Últimamente he escuchado mucho que vivimos una batalla entre lo racional y lo impulsivo. Se dice que la modernidad nunca fue, que el hombre racional está muerto. Que nos hemos dado cuenta —o peor aún, que por fin aceptamos— que ese ideal nunca existió. Que jamás estuvo ahí.
Pero creo que esta lectura es equivocada. El hombre racional jamás necesitó existir como entidad concreta. Siempre ha sido un ideal, una aspiración. Desde hace siglos sabemos que el ser humano no es, en esencia, un ser puramente racional. Lo que hemos hecho es construir métodos, encuadres y disciplinas —como el método científico— que nos ayudan a encauzar nuestras pulsiones, a delimitar nuestros impulsos, a darle forma lógica a nuestra relación con el mundo.
Gracias a eso hemos logrado aplicar el pensamiento racional a distintos ámbitos como la economía, la política y, sobre todo, la ciencia. Es ahí donde la racionalidad ha brillado con más fuerza en los últimos dos siglos.
El ideal del ser humano racional nos ha llevado mucho más lejos de lo que cualquiera hubiera imaginado. Julio Verne soñaba con llegar a la Luna disparando un proyectil; hoy podemos comunicarnos al instante con cualquier rincón del planeta —ya sea por medio de internet o simplemente abordando un avión. Y más allá: la sonda Voyager 2, lanzada en 1977, se ha convertido en el primer objeto humano en llegar al espacio interestelar. El hombre, desde su razón, ha expandido sus límites hasta tocar las fronteras del universo conocido.

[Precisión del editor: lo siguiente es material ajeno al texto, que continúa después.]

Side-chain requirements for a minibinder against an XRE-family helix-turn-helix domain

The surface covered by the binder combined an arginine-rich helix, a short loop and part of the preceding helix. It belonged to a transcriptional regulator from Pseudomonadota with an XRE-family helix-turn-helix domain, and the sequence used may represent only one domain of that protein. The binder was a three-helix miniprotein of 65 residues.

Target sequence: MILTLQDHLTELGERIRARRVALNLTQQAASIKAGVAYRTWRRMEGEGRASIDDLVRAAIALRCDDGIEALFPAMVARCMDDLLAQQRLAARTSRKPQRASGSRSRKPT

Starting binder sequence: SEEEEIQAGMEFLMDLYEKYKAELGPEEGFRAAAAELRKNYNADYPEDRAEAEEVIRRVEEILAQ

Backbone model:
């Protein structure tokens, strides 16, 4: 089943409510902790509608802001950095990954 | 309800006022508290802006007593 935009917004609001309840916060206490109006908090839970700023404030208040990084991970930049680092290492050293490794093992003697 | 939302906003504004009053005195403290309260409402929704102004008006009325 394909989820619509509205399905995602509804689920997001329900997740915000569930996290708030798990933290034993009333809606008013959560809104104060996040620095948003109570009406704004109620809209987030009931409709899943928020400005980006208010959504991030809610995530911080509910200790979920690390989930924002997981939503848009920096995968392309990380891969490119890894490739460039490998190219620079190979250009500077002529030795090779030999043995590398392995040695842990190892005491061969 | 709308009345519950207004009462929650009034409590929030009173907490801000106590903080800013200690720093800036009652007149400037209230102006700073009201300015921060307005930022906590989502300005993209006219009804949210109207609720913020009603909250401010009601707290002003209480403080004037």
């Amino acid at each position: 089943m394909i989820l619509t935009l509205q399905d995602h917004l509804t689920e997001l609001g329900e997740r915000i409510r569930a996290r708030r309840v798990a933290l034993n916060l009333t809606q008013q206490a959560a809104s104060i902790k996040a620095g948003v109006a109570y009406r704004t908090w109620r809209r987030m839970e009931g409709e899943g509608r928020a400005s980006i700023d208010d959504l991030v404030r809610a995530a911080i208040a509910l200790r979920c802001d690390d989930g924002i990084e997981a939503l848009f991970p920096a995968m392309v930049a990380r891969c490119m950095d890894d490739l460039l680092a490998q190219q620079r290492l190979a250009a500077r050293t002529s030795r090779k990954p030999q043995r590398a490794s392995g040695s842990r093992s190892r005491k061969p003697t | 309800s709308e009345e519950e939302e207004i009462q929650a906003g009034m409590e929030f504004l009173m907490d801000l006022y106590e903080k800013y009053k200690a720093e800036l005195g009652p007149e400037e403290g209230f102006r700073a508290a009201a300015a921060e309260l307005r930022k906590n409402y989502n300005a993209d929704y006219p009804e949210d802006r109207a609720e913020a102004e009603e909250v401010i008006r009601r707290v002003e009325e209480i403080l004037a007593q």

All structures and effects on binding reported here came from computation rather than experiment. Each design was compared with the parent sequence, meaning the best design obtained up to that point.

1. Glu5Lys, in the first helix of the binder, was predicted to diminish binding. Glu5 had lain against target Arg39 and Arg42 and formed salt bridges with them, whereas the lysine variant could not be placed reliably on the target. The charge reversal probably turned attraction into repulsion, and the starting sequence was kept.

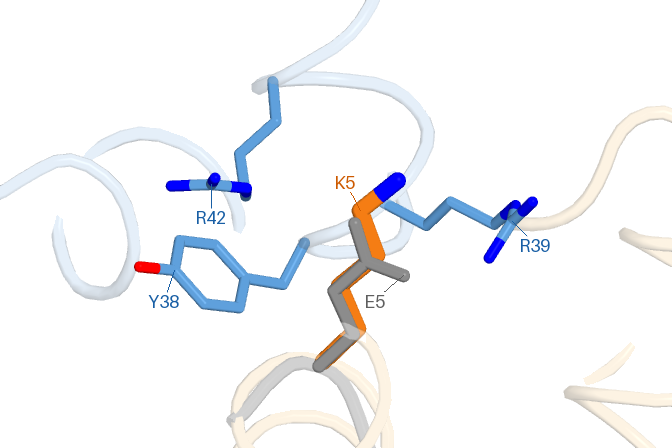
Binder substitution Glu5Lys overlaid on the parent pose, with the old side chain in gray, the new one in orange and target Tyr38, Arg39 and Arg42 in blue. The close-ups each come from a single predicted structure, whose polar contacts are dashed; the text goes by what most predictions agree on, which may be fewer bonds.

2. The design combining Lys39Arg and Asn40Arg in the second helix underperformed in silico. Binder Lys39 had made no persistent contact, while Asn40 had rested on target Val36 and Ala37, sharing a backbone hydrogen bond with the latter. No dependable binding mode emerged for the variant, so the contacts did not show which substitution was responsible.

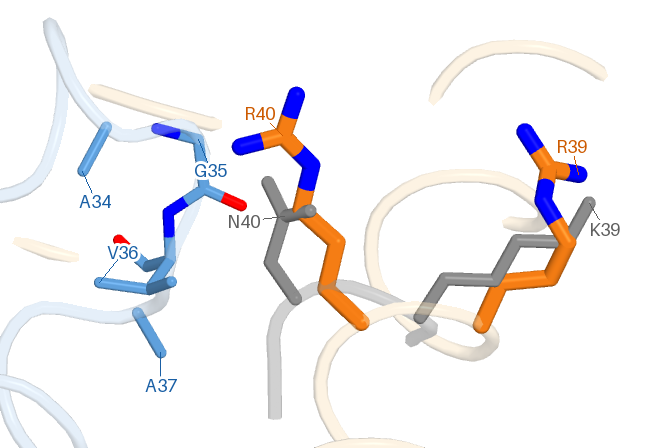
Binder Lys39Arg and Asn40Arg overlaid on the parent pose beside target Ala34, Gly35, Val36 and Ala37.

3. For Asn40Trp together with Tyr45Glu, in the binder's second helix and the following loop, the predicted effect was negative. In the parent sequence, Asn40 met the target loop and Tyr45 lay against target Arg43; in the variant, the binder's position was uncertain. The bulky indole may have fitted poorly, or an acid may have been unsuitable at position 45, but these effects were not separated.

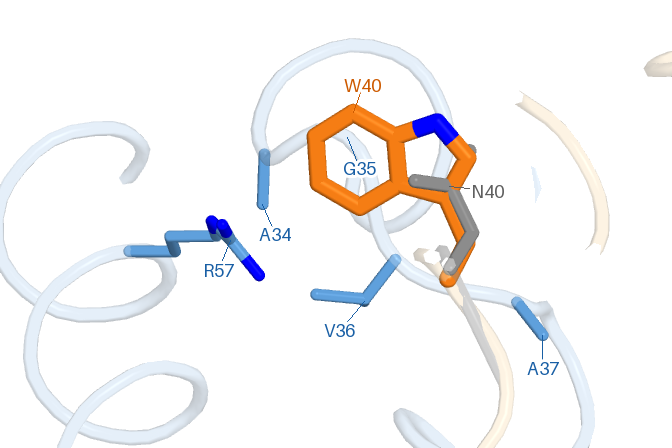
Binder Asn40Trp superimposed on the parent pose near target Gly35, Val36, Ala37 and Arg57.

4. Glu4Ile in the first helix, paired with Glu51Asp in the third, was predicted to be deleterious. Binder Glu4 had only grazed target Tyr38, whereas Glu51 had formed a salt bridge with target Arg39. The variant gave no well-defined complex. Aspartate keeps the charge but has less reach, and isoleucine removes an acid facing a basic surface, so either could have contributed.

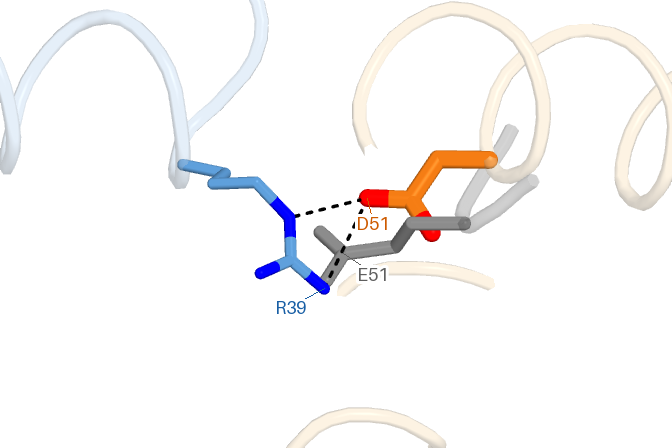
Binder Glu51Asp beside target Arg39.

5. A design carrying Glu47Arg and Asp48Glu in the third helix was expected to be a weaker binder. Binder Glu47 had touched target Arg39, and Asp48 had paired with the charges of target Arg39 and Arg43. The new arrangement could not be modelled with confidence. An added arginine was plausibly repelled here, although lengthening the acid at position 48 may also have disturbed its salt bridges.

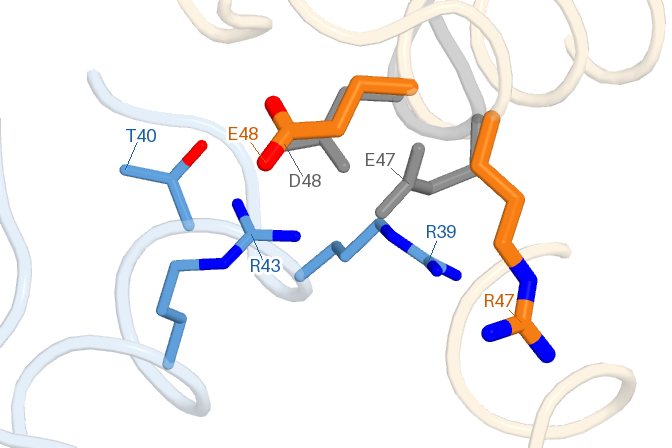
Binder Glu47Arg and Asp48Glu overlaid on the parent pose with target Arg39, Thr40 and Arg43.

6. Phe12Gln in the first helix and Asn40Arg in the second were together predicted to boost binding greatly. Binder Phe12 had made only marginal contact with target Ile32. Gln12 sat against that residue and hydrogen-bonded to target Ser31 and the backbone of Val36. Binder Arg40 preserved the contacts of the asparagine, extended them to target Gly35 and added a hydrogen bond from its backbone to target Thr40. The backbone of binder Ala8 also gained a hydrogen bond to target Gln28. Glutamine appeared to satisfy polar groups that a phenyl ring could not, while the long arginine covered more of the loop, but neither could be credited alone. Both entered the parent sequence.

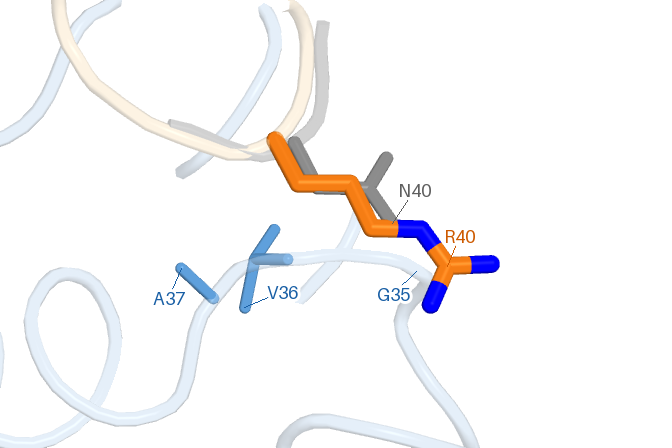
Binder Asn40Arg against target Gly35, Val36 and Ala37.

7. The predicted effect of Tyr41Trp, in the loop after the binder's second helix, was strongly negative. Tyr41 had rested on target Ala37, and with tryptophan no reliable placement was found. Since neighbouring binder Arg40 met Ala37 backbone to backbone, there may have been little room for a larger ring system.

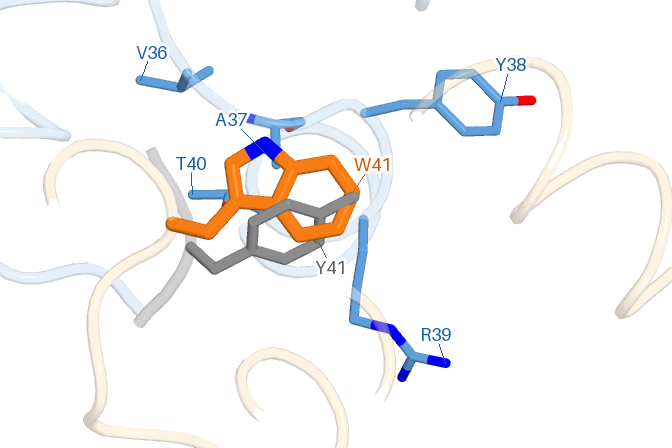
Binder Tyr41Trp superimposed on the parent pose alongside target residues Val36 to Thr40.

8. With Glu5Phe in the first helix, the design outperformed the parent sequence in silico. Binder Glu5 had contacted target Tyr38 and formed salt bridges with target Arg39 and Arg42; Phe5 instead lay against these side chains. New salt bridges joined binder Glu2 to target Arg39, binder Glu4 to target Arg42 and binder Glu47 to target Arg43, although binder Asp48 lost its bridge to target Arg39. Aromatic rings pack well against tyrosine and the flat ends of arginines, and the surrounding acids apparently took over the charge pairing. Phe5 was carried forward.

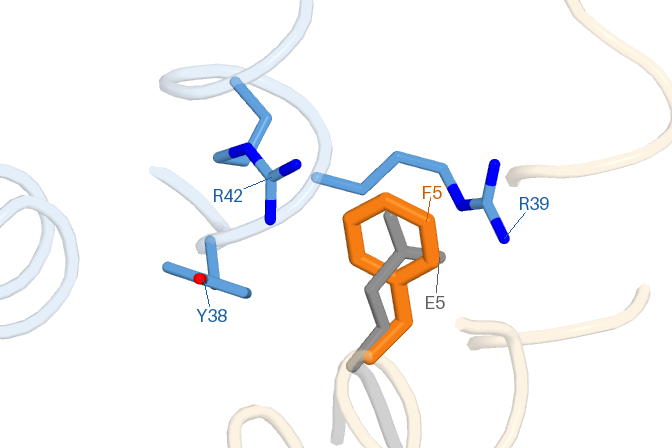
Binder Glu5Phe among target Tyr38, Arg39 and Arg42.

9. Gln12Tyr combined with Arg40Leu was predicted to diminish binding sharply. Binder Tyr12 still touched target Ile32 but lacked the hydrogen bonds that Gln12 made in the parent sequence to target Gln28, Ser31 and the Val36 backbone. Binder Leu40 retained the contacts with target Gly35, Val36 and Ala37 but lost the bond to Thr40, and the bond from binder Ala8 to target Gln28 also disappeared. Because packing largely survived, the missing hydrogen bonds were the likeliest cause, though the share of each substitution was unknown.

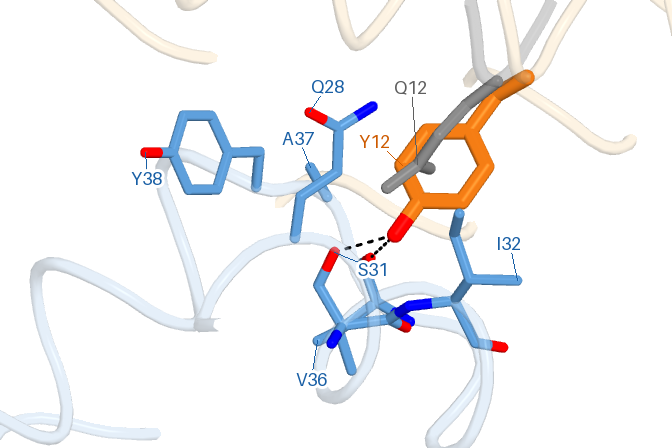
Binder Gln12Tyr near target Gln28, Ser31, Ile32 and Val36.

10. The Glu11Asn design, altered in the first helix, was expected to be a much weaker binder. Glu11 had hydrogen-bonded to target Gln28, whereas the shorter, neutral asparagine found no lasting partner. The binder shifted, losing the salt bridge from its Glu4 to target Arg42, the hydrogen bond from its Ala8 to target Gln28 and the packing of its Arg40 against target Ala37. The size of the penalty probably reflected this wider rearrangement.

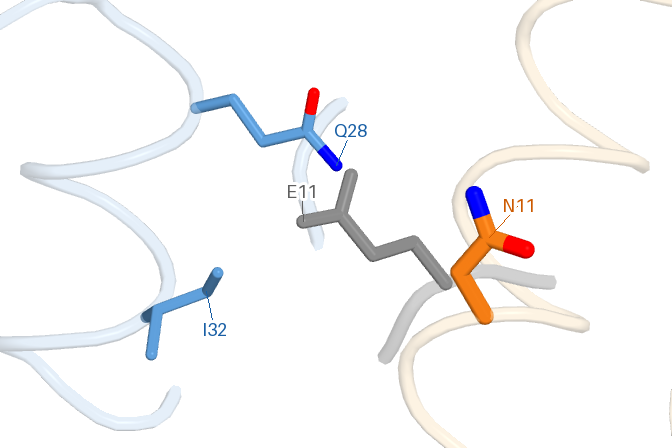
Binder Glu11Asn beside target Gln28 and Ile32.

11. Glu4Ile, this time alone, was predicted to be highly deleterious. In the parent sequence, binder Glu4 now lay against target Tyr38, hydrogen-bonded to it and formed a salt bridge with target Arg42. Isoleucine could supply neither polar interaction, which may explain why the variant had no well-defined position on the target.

De vuelta en la Tierra, nuestros problemas no han desaparecido. No vivimos en la utopía que podríamos esperar tras tantos avances científicos y tecnológicos. Y eso es parte de nuestra condición: seguimos siendo también seres movidos por el amor, la pasión, la caridad, el deseo de ayudar. Pero también por la desconfianza, la codicia, la envidia, la necesidad de alcanzar el poder. Somos impulso y emoción, positivo y negativo, y eso —paradójicamente— es lo que nos hace profundamente humanos.
Pero no debemos olvidar que también somos capaces de regular los impulsos mediante el análisis y la reflexión. La capacidad de razonar, de entender de hacer trabajar la lógica y la razón. Resolvemos, cada día, problemas que parecen imposibles: cómo transportar una lavadora por una puerta estrecha, cómo llegar más rápido de un punto A a un punto B, cómo organizar recursos escasos de forma eficiente. Nos sentamos, pensamos, comparamos, ajustamos. En eso también reside nuestra humanidad.

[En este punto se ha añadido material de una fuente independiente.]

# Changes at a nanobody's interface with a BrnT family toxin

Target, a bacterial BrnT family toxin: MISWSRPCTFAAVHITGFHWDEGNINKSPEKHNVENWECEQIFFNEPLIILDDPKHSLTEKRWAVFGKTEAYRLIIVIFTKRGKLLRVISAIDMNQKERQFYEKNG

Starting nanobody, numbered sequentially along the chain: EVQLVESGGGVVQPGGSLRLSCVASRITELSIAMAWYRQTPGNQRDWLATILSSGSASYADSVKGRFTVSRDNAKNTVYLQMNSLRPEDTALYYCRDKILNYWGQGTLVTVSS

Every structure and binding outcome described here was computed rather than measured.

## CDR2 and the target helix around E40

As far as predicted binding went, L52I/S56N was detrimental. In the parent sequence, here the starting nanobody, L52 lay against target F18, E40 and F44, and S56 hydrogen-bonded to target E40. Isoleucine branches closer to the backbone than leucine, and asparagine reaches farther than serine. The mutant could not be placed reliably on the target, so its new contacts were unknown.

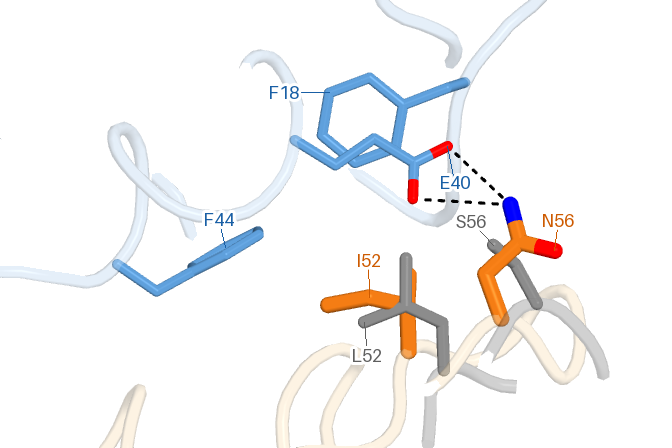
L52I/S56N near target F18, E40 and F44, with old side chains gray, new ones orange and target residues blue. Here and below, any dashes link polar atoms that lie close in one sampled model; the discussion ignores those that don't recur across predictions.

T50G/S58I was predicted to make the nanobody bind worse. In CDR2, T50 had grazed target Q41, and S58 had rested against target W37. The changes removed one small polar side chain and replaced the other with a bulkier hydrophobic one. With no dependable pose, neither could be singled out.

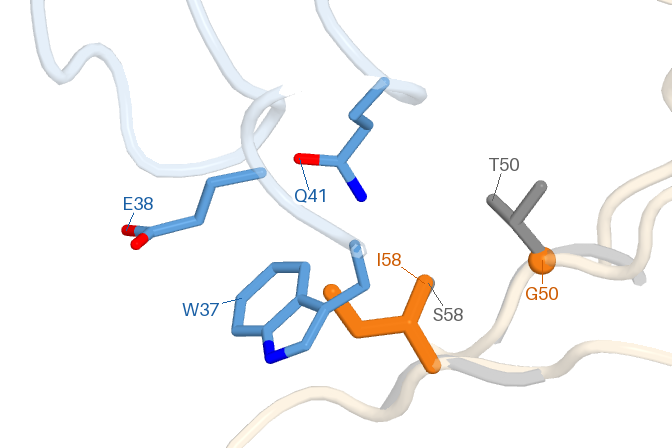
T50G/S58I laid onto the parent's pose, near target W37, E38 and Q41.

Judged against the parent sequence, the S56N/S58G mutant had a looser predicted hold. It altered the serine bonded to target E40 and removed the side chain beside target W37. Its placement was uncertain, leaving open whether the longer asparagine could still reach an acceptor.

La idea del hombre racional no es una moda ni una invención reciente. Es una herramienta, una forma de analizar nuestras interacciones, de entender el comercio, la política y la tecnología. ¿De qué otra manera habríamos sido capaces de crear computadoras, enviar sondas al espacio o desarrollar vacunas que han salvado millones de vidas?
La racionalidad no es el enemigo de nuestra humanidad. Es, más bien, una de sus expresiones más poderosas, y un ideal al que aspiramos a alcanzar.